The lab runs tests on the human brain and explores the relationship between exercise and cognition, as well as how the brain functions under various circumstances. Using electroencepholography technology, Arwari and his team can get a fully detailed map of the brain and its functions.

“When you think of an EEG cap scanning the brain, you think of squiggly lines or ink on paper,” said Arwari. “But we get more than that. We get brain maps.”

Those maps tell stories. Different color ripples signal brain activities. Brain waves expanding from a position on the scalp show that the brain is reacting to something. This can be crucial in the diagnosis of many conditions.

In an ongoing study that Arwari is carrying out in conjunction with University neurologists Dr. Kristine O’Phelan and Dr. Ayham Alkhachroum at Jackson Memorial Hospital, the team is measuring different sounds and words to determine if they can predict whether the patient will have a higher chance of waking up from a comatose state.

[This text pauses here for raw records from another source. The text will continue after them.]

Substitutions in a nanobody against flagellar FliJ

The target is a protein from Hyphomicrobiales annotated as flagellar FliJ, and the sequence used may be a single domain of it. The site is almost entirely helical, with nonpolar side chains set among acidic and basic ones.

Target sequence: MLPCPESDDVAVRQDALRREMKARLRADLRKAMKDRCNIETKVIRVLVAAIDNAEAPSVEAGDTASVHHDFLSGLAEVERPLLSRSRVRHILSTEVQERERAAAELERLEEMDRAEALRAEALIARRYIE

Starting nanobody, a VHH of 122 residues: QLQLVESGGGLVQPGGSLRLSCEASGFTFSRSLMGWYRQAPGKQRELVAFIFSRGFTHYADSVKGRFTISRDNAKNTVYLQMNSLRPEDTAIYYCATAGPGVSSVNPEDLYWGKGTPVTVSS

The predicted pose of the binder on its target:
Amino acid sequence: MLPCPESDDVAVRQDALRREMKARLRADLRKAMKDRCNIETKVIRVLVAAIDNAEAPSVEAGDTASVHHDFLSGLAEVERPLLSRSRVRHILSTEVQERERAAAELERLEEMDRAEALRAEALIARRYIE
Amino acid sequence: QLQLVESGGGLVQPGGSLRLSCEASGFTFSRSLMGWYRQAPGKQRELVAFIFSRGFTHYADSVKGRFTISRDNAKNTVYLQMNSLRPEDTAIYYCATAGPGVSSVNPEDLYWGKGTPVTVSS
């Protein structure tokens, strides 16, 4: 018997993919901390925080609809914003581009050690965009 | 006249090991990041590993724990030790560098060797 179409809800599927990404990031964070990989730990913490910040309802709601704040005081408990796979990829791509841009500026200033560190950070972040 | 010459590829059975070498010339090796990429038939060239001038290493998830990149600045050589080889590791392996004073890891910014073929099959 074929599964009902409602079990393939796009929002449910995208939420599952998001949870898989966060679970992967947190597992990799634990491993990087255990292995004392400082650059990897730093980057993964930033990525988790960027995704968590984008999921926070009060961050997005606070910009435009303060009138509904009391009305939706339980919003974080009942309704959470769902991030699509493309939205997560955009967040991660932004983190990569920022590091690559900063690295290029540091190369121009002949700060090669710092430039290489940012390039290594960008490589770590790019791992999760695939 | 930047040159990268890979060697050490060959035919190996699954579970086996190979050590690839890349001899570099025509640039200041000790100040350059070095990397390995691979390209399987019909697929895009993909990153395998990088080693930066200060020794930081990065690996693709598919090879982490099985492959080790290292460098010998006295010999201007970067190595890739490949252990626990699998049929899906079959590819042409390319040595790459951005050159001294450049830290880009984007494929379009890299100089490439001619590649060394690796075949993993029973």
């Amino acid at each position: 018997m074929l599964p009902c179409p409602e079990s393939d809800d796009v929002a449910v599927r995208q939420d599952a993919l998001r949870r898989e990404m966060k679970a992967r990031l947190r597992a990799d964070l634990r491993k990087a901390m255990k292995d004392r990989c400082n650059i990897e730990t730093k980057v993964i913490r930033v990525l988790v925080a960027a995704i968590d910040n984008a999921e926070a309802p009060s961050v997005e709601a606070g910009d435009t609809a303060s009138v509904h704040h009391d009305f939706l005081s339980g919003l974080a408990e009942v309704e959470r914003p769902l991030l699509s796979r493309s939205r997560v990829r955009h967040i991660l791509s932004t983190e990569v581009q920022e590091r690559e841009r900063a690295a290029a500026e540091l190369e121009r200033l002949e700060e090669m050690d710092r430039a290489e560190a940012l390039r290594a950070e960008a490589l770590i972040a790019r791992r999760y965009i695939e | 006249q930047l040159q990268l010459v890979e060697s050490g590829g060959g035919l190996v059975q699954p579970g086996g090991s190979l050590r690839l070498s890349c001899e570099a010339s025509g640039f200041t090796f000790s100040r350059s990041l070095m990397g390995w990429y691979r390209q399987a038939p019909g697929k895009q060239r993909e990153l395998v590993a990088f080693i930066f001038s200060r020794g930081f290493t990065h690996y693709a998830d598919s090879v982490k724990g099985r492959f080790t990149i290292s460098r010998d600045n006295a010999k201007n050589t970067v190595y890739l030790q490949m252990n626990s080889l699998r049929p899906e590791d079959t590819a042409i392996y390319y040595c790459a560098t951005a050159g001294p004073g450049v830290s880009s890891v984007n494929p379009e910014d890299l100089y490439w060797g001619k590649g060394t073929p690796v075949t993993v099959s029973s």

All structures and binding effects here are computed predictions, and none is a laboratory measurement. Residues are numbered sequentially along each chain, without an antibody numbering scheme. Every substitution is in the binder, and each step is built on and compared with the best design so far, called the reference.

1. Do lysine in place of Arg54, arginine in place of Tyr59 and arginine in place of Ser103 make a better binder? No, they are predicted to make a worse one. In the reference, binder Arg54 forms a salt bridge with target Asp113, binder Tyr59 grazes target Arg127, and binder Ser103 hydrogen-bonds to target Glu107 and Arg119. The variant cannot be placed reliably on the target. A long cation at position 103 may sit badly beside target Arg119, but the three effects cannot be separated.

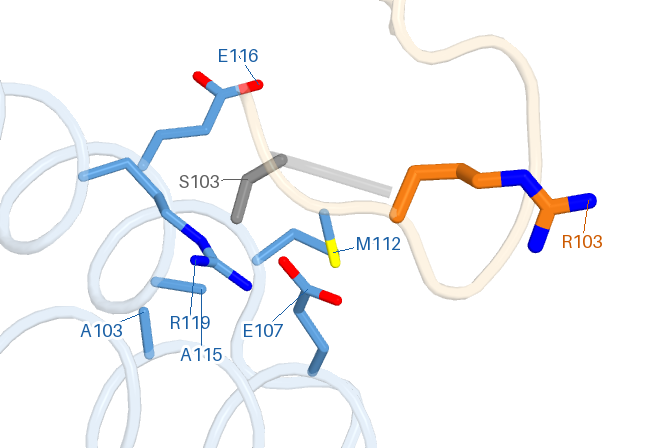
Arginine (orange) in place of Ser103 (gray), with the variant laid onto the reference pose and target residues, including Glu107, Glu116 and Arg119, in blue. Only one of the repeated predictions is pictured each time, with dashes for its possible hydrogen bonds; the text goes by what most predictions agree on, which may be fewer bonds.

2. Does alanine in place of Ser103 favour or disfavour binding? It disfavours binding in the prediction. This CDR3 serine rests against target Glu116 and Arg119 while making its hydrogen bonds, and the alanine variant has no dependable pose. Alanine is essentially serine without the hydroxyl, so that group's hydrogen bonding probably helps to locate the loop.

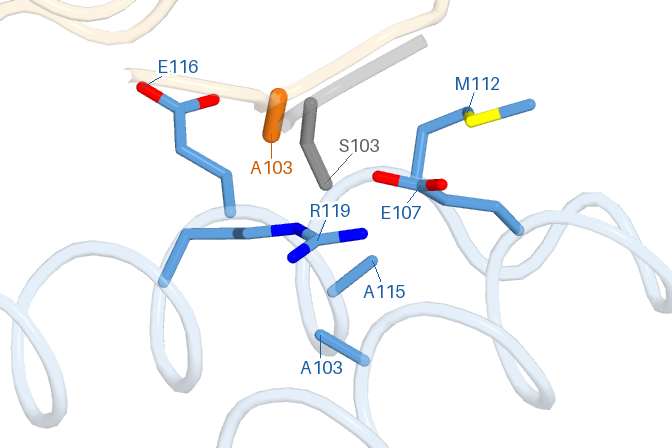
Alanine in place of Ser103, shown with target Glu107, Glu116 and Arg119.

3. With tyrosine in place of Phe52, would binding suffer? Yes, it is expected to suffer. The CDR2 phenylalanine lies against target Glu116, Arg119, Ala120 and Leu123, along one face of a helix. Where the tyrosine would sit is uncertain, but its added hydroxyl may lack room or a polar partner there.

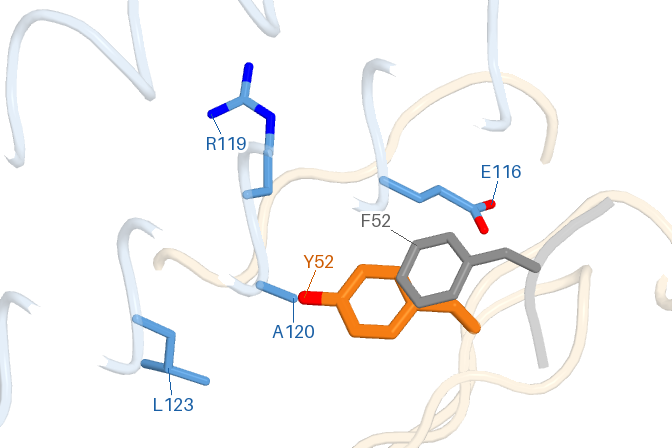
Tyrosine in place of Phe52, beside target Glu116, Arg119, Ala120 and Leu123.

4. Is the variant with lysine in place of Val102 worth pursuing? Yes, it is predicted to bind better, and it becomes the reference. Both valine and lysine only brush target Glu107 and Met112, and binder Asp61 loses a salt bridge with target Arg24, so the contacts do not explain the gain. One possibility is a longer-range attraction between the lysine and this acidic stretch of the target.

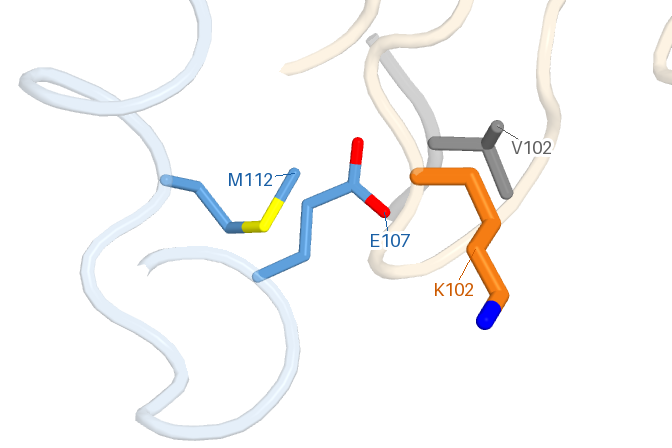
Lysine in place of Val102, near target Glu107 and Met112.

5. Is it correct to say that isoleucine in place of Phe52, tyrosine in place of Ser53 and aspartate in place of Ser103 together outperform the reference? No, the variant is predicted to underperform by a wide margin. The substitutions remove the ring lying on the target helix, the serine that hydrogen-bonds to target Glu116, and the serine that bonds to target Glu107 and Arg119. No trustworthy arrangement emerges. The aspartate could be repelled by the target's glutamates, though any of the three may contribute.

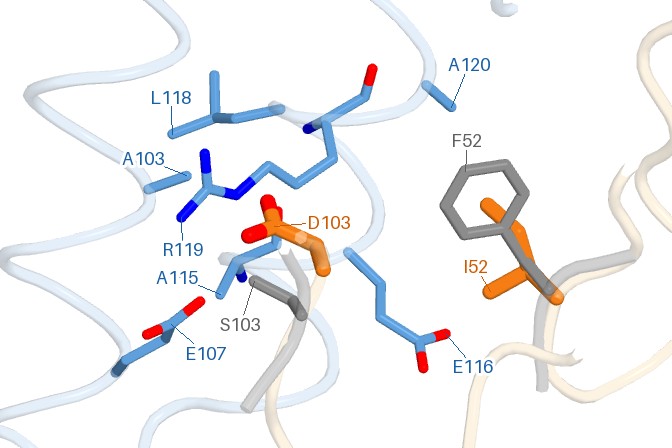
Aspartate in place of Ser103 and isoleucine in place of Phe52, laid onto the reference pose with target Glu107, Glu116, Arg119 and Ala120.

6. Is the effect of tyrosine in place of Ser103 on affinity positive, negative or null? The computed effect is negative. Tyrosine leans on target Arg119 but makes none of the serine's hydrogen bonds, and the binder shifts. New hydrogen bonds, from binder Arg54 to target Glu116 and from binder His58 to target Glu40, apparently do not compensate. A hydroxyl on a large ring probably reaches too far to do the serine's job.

“The most important question for a family member of a comatose patient is: ‘Will they wake up?’,” said O’Phelan. “This research is really important, because it allows us to study a patient in the first few days after they became comatose. We are looking at a patient in a time period in which we are making decisions about life support.”

In the past, O’ Phelan said, doctors approached coma patients and talked to them and sometimes gave them a “painful stimulus” to see if they reacted. Often, if the patient did not physically react, it was assumed that there was no response produced by their brain or that there was very little activity in the brain.

“But these tests give us a glimpse into the brain activity of a patient that is otherwise not responding,” O’Phelan pointed out. “So, if there is something, we can do in the first two weeks. Then it will be a game changer.”

In this study, the patient wears a cap with attached electrodes that allows for brain mapping. The patient is exposed to different sounds. In some cases, when the sounds are even and melodious, the brain scan is steady. If a jarring sound is introduced, some of the patient’s brain scans show a marked change.

This signals that the patient can hear and that the brain is processing stimuli. And it may be an indication that there is a good chance the patient will come out of the coma, explained Arwari. In one of the tests used to gauge whether the patient understands verbal communication, the patient in a coma is given two sentences with different last words.

The first one makes sense: “In the morning, I drink coffee.”

The second one does not: “In the morning, I drink shoes.”

If the brain scan shows major changes, the patient may be cognizant that the second sentence is not correct. It may also indicate that the brain is functioning at a higher level than previously assumed.    

The experiment, called Biomarkers of Consciousness Recovery, has just begun and will continue for the following six months.  

Other lab studies aim to learn how the brain reacts to new technology. Gabi Aklepi, a 2020 graduate of the School of Education and Human Development, worked as a research assistant at the lab for four years. She is now a first-year medical student at the Leonard M. Miller School of Medicine.

In a recent study, she helped create programs to assess the relationship between cognition and screen time use on an Apple iPhone.

The assessment became easier after Apple started issuing records of screen time data on a daily and weekly basis through their iOS, she said.

Initial lab tests indicated that extended exposure to screen time would mostly affect working (short-term) memory. The lab was set up to conduct a more extensive run of tests to explore this when the pandemic hit, and the testing was stopped.

“But it is very important to test the effects of screen time,” said Aklepi. “We now have an entire generation on their phone a lot. And it is imperative that we assess the effects this causes because maybe any serious effects could be prevented.”